__Requirement__
Repeat the lines of the listing below exactly, starting at the line that contains "K54S and Q56N" and running through the last line, both included, and only those.

(Data extract Opens)

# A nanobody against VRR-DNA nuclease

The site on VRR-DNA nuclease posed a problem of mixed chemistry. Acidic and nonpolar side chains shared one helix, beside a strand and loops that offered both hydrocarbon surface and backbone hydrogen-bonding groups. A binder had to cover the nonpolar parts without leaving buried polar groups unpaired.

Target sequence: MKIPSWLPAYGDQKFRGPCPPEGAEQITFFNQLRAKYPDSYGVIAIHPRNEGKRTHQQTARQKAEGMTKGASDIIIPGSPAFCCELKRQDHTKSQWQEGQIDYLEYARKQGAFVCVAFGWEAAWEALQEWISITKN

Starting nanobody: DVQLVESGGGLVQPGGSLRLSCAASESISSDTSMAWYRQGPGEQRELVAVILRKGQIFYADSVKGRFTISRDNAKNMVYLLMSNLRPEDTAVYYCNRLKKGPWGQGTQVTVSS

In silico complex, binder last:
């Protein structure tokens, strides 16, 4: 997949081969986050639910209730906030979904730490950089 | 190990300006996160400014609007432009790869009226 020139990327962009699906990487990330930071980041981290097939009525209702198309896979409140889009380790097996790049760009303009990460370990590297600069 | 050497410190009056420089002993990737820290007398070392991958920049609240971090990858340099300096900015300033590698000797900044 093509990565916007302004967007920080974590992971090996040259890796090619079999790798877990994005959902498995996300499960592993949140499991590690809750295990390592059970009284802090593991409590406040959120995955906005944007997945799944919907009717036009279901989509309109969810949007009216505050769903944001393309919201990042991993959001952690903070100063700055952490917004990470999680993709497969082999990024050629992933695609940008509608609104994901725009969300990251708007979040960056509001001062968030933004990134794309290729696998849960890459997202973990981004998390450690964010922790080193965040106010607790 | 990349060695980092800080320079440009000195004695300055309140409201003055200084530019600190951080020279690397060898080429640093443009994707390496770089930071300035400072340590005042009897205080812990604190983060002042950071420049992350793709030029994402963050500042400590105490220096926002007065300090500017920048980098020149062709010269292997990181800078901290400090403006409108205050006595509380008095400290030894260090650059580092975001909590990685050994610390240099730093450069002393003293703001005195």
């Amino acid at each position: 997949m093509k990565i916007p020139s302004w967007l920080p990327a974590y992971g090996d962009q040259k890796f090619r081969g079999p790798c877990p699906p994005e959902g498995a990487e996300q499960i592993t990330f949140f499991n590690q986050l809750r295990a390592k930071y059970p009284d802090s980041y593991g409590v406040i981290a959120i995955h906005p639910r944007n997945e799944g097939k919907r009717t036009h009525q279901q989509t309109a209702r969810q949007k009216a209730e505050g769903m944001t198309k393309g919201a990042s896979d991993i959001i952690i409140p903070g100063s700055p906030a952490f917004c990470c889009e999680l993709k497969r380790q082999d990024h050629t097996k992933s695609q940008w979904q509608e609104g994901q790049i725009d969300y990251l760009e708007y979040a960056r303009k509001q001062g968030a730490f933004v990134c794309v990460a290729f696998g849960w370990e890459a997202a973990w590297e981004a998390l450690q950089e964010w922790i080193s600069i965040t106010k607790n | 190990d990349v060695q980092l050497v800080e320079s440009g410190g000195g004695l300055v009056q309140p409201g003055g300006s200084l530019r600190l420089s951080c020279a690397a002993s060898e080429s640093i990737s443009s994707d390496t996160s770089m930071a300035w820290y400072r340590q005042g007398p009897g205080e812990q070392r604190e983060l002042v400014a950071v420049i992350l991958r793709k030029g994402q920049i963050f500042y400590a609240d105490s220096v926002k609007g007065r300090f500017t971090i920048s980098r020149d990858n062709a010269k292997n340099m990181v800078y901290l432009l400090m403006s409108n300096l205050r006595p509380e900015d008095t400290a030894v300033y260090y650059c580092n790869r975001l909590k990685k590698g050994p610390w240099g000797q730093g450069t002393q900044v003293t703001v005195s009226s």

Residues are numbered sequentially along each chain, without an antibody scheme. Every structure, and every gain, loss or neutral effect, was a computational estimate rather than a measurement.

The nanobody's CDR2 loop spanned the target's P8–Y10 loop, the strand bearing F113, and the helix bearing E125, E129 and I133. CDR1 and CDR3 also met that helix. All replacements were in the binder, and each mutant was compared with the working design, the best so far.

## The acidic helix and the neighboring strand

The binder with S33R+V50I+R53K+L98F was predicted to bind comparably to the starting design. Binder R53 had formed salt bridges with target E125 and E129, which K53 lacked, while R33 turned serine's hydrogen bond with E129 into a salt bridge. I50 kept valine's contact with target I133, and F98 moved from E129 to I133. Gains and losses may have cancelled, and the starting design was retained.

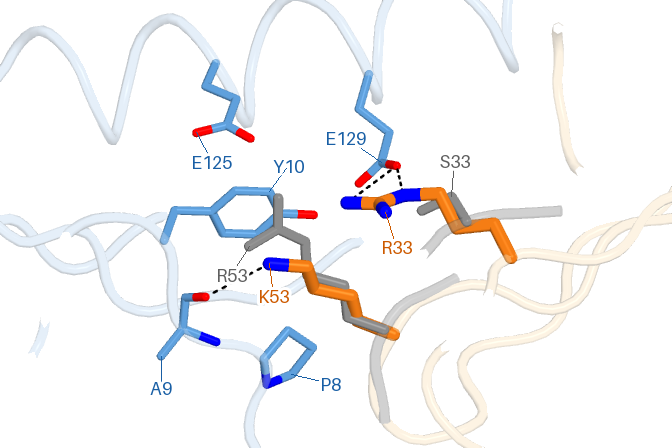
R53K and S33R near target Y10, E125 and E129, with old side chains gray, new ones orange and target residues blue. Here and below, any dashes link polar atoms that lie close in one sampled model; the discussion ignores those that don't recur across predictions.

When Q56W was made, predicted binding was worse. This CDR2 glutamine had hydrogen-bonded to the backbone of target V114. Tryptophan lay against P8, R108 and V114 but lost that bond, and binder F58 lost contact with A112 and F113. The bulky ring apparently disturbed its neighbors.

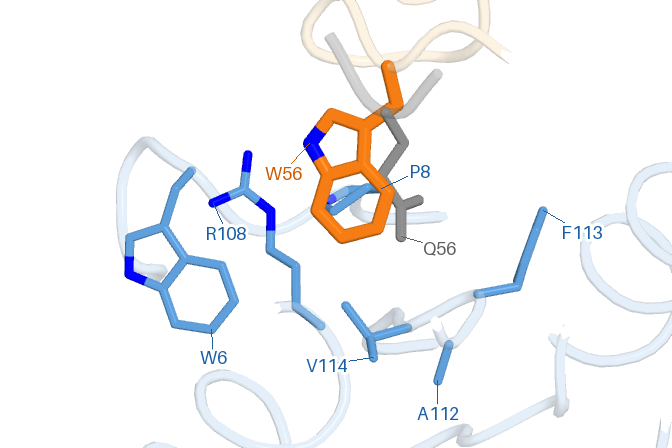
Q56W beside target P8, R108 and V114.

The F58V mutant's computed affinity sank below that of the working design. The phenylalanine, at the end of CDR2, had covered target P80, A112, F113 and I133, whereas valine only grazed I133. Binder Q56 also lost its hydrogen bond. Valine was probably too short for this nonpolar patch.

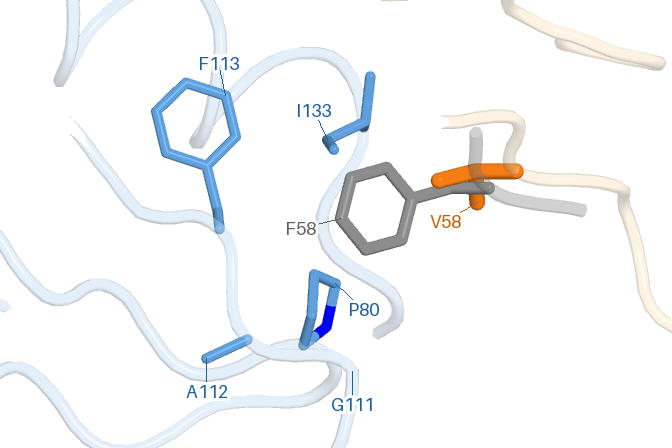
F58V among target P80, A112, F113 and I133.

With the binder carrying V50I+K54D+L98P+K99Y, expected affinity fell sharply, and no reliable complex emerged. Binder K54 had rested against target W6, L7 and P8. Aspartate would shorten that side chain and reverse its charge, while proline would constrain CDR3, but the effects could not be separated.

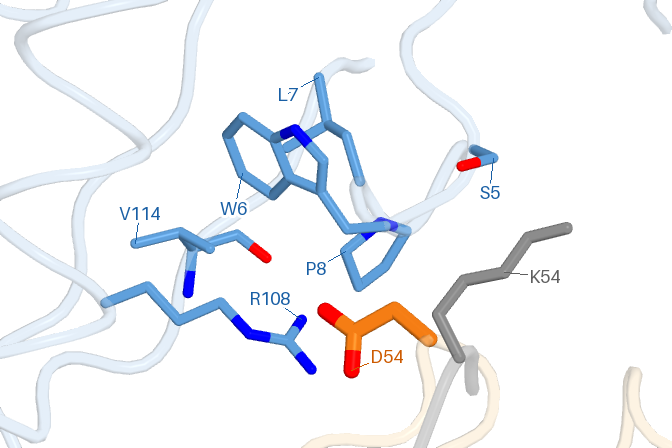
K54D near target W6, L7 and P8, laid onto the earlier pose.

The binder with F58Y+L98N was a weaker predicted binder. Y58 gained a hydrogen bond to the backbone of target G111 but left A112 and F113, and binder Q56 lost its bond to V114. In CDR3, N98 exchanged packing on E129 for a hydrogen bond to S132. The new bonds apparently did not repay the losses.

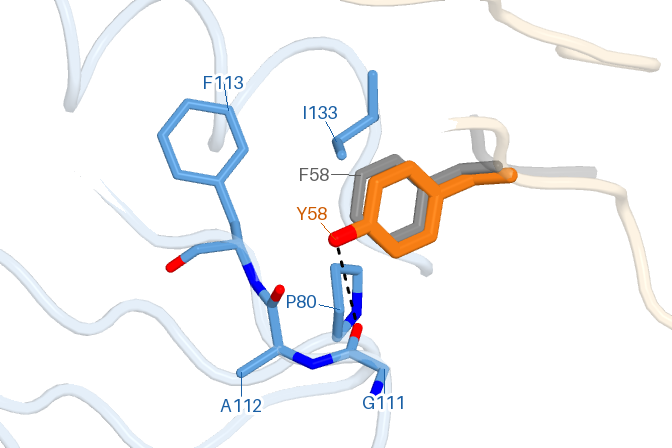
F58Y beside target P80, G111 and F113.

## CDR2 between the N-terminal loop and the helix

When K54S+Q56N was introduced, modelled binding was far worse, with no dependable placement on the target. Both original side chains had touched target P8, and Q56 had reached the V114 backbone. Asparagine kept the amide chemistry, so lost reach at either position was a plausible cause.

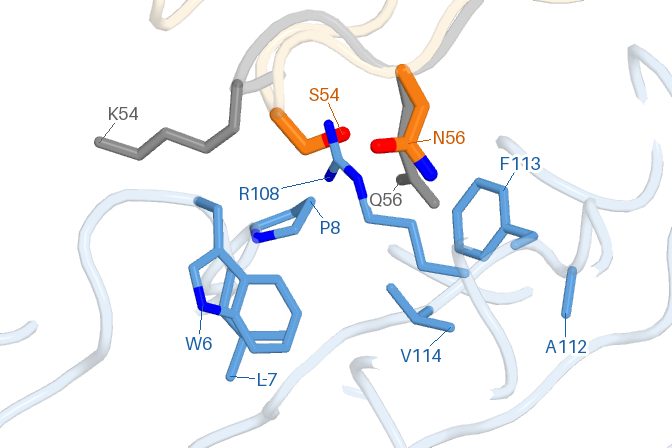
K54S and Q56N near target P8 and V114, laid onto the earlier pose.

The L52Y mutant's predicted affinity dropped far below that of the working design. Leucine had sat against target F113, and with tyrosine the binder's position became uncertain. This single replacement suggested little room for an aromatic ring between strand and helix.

(Data extract Closes)

__Response__
K54S and Q56N near target P8 and V114, laid onto the earlier pose.

The L52Y mutant's predicted affinity dropped far below that of the working design. Leucine had sat against target F113, and with tyrosine the binder's position became uncertain. This single replacement suggested little room for an aromatic ring between strand and helix.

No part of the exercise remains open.